Great. Thanks. Good morning, Jeff.
Good morning, Ryan.
I would like to express my appreciation for the additional disclosures, and I believe that having more members of the management team on the call will be well-received by investors moving forward. That's excellent. My first question is about Groningen. One of your partners has written off reserves and recorded an impairment related to the recent government announcement there. Could you share your thoughts on the situation going forward, including the potential impact and whether there is a possibility for any compensation in the future?
Yeah. Well, I mean, as you can appreciate, it is a very dynamic situation. We continue in discussions with NAM, the operator, and the government. Those are confidential discussions. Really, Ryan, at this stage, we just don't want to speculate until we conclude those discussions. But we're still operating, the field is still operating under the current cap of 21.6 billion cubic meters per year.
Okay. And maybe a follow-up on Canada. I know you brought forward some of the turnaround there at Syncrude. But can you talk about your availability to get Canadian heavy out of there? I mean, how are you seeing when Syncrude comes back? Are you anticipating limits on your ability to get it out? Are you moving things on? How much on rail versus pipe, and how much you're able to run through your refineries to capture the benefit there?

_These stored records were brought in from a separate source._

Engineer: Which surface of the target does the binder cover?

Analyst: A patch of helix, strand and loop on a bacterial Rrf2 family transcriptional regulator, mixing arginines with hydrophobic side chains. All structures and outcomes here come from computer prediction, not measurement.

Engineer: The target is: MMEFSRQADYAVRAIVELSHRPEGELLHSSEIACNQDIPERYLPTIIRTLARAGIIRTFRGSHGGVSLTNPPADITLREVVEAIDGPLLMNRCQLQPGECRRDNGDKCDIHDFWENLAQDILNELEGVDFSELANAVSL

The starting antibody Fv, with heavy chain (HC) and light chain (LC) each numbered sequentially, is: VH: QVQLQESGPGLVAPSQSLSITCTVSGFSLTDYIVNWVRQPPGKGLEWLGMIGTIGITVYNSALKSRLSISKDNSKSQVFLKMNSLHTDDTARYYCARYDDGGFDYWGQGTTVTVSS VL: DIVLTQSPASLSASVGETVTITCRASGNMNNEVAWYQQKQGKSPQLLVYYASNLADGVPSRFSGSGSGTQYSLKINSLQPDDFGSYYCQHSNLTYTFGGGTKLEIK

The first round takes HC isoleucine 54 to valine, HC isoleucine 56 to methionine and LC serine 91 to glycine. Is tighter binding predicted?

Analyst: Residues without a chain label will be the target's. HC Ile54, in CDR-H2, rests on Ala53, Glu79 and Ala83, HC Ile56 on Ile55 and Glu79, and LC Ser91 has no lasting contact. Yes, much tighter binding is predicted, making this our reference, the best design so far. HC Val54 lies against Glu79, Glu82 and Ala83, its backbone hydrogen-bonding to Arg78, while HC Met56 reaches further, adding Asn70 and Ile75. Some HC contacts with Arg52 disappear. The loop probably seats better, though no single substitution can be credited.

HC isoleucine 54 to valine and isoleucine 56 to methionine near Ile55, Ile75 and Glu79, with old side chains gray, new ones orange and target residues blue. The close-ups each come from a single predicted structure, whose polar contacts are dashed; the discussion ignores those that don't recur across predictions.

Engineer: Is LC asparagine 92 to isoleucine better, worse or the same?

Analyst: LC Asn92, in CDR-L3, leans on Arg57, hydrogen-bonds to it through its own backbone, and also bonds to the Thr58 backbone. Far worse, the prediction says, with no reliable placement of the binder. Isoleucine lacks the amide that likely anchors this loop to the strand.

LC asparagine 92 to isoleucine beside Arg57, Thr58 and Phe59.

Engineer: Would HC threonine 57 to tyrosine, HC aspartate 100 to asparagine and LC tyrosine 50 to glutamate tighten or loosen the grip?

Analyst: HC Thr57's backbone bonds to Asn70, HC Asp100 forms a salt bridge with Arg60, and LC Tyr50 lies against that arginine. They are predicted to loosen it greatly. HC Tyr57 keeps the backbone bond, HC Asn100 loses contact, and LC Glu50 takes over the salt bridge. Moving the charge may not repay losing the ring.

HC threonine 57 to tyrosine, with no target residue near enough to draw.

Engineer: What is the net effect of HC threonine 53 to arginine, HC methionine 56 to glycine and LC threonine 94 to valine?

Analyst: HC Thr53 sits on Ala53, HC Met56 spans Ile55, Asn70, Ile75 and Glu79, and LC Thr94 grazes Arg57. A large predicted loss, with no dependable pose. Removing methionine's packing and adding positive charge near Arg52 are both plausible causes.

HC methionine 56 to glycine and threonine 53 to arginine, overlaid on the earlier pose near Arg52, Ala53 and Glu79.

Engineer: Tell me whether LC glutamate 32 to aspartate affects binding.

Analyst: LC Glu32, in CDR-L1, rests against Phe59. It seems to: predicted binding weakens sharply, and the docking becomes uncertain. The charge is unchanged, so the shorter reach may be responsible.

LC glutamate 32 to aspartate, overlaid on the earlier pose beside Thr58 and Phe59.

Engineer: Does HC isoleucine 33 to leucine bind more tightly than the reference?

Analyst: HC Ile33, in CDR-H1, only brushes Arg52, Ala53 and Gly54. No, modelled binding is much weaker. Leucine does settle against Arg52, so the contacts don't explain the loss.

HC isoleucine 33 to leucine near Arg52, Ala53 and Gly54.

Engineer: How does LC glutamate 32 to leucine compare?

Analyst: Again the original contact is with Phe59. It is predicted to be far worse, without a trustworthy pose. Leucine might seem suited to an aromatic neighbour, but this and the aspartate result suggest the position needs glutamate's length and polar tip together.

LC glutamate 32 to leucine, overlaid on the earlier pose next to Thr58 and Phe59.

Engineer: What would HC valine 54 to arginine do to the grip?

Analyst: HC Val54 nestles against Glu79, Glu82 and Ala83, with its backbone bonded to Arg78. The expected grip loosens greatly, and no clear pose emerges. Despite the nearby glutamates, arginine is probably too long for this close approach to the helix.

You have addressed part of the answer already. In the first quarter, we faced some logistics constraints, amounting to about 12,000 barrels per day during that time. Looking ahead, we are currently clearing all the barrels. One of our ongoing objectives has been to maintain logistics flexibility. A few years ago, we tested the Edmonton Rail Terminal as an additional export option. We also have pipeline capacity at our disposal. Importantly, we aim to capture the full value chain benefits by integrating heavy oil into our equity processes beyond refining. We are continuously seeking the best value options to deliver these barrels to market. Our focus is on proactively identifying ways to maximize flexibility, whether that means utilizing our equity capacity within our manufacturing footprint or exporting to achieve higher value.
Operator
We will go next to Doug Leggate with Bank of America Merrill Lynch.

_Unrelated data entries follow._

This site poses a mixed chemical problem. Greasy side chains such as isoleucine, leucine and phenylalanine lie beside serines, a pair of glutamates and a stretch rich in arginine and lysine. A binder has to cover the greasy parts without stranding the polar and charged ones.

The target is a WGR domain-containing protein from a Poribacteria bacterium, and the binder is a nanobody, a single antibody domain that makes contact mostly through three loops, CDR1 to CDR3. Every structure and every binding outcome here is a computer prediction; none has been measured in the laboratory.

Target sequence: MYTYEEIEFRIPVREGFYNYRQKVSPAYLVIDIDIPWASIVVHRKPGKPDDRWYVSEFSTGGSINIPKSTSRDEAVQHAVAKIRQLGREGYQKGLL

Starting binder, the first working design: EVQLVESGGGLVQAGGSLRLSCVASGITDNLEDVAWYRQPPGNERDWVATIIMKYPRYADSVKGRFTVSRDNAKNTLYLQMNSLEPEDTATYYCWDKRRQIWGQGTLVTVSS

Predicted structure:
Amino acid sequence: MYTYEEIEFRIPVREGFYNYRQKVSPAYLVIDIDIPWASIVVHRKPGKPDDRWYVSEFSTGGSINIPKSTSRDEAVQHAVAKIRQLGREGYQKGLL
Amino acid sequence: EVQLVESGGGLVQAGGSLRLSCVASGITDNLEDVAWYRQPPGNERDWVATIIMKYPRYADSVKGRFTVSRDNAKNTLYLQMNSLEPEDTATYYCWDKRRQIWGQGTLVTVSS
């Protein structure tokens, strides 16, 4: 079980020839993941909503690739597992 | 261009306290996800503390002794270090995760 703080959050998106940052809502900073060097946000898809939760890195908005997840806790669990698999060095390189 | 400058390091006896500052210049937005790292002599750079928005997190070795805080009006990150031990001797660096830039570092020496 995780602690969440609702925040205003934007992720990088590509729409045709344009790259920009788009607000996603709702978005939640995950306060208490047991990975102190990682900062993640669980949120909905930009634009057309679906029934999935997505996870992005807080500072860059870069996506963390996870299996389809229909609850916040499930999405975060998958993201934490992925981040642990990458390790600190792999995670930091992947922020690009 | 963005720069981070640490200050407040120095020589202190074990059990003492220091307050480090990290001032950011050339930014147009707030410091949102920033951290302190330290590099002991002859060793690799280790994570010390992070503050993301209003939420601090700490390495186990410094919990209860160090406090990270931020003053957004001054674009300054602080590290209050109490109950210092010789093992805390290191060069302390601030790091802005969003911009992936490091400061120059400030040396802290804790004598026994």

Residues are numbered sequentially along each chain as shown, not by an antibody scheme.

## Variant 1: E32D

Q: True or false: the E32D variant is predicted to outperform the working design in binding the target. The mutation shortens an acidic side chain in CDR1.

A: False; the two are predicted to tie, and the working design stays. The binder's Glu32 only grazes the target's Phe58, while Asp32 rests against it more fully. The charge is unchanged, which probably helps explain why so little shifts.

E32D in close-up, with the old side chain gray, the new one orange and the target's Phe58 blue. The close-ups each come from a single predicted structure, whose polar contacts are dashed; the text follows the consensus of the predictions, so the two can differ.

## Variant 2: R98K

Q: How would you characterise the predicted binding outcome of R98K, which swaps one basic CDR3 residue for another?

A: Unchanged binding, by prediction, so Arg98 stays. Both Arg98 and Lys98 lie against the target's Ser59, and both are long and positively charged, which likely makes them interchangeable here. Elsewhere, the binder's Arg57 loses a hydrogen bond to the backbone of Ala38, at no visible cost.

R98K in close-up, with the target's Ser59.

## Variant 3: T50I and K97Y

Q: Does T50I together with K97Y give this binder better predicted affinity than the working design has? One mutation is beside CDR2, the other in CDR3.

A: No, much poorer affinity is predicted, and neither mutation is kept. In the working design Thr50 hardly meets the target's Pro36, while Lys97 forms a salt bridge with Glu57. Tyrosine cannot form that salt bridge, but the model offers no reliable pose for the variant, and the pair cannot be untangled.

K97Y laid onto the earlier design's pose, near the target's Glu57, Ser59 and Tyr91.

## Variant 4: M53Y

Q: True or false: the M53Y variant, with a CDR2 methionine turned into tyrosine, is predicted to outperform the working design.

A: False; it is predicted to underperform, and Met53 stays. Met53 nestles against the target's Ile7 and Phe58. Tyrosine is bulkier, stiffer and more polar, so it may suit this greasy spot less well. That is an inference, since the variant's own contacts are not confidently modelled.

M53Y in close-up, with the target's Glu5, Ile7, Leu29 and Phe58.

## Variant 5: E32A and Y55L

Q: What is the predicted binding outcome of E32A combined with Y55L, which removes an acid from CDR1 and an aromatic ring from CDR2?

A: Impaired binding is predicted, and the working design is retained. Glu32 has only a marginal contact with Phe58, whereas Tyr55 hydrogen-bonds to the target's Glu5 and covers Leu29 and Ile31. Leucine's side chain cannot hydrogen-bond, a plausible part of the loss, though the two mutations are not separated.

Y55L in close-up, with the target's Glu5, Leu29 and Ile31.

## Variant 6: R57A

Thanks. Good morning, everybody. Again, Jeff, thanks for the incremental disclosure, but I think there is still some confusion out there on what's really going on in the operating cash flow. So I wonder if I could trouble you to just walk through the dynamics of the net PP&E odds, what is the timing of affiliate distributions, and reconcile that with net income plus DD&A, which is $9.2 billion. You see what I mean there is the CapEx at the affiliate level, as I understand, is reported on a net basis above the operating line. If you could confirm that and just walk through the delta, because I think folks think that your cash flow number was closer to $8.2 billion.

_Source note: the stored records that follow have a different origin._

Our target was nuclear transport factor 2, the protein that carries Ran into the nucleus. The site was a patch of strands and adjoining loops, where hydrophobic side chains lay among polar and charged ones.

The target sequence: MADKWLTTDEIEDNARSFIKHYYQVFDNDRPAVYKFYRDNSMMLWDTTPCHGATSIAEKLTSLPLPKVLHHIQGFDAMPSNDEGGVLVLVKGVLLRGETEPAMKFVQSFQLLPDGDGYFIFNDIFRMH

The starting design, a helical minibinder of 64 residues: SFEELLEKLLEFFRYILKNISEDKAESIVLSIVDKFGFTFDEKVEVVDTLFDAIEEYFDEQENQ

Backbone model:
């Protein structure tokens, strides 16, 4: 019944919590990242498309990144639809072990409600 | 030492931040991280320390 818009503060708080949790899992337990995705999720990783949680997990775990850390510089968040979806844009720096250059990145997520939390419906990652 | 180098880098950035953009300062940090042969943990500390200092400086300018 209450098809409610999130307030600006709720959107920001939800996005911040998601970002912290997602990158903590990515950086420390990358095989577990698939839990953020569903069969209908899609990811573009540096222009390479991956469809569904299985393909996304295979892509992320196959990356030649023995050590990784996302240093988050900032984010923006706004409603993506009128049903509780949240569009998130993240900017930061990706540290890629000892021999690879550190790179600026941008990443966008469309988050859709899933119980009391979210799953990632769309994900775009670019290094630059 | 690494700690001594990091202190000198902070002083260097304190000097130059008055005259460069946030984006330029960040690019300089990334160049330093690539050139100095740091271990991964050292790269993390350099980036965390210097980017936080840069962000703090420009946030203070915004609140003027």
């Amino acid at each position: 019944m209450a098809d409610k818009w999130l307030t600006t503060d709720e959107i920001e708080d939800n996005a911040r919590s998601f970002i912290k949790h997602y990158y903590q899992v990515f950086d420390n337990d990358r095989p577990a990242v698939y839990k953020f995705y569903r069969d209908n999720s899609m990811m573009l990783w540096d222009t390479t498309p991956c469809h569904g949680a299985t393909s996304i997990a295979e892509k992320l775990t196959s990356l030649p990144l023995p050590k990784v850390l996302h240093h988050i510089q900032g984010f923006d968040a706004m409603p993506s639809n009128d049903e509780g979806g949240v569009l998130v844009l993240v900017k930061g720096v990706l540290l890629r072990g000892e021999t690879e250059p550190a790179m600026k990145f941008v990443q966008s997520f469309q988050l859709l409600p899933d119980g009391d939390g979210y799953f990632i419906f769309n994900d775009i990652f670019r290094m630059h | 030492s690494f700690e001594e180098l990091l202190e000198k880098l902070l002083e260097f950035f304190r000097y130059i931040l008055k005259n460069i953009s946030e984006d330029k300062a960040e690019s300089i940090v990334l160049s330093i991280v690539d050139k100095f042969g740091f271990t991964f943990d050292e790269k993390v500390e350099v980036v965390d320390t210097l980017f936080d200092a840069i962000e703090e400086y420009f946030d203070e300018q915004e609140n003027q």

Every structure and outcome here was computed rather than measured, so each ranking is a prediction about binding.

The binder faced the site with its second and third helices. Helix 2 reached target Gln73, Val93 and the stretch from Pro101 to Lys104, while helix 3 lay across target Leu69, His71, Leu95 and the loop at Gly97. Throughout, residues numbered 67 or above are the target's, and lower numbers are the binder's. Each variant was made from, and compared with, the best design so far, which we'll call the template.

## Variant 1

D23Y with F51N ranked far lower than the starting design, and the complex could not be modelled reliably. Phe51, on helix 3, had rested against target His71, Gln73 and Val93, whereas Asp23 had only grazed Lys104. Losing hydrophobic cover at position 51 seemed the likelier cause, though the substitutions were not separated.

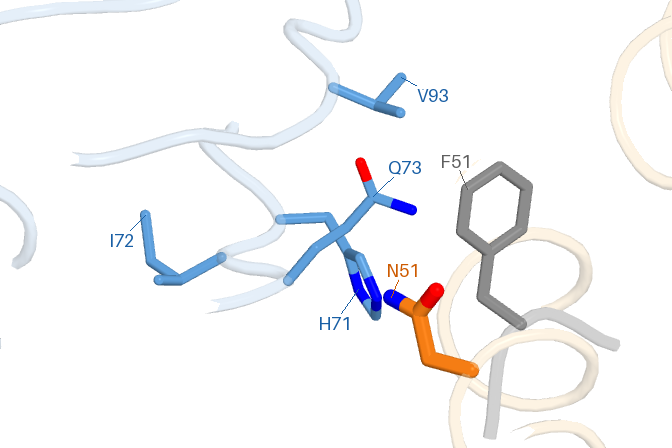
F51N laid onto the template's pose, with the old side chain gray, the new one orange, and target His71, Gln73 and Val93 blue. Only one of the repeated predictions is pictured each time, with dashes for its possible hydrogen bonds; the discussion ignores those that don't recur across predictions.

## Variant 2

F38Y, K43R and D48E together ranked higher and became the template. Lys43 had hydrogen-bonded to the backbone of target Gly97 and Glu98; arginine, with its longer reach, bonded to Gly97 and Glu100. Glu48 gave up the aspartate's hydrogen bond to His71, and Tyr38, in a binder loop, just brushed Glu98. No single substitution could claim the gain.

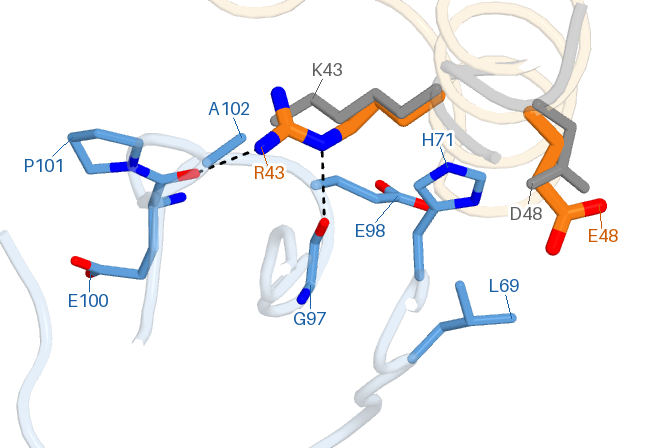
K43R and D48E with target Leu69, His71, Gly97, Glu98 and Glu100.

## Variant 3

Yes. Our net property, plant, and equipment was $3.3 billion, excluding the cash requirements for affiliates.
Right.
And that is down versus both the prior quarter, fourth quarter of 2017, as well as the prior year quarter, primarily due to the absence of acquisition funding.
Just on that point, did you pay for Brazil in the first quarter?
In the first quarter, what’s specific to Brazil, there have been a number of transactions?
The Carcara acquisition, that was the money out door in the first quarter for Carcara?
Not yet.
Okay.
That is to come later this year.
Your net capital spend after affiliates, which is below the operating cash flow line, was $3.3 billion. Is that the figure we should focus on?
That's correct.
Okay. Great. Thanks. My follow-up is, obviously, you said in your commentary about the Sorubim-1 successful well. When we met with you a couple weeks ago, my colleagues had made a comment that in a success case there could be a third rig option because of the potentially open another play type. Has that option now gone away? Is that play type now abandoned, or does it just condemn that upside exploration case, or maybe you could just frame how these changes the rest profile of the block? And I'll leave it there. Thanks.
Yes, let me explain. Sorubim, like any exploration program, carries a significant amount of risk associated with all these exploration prospects. As I mentioned earlier, each time we drill one of these wells, we gain additional insights. I wouldn’t conclude that the well itself disqualifies the play or the prospect opportunities we have in the Stabroek Block. Regarding the potential for a third rig, that is always a possibility, but we will decide based on the technical progress of our prospects as we incorporate the real-time data from Sorubim, from Liza-5, and other analyses we are conducting using the 3D seismic data we collected. Currently, we plan to operate the two rigs simultaneously, with one primarily focusing on the development wells for Liza Phase 1 following the completion of the Liza-5 well test, while the other will follow up on some previous discoveries. We will consider how to adjust that rig lineup as we advance the technical prospects.
Operator
We’ll go next to Phil Gresh with JPMorgan.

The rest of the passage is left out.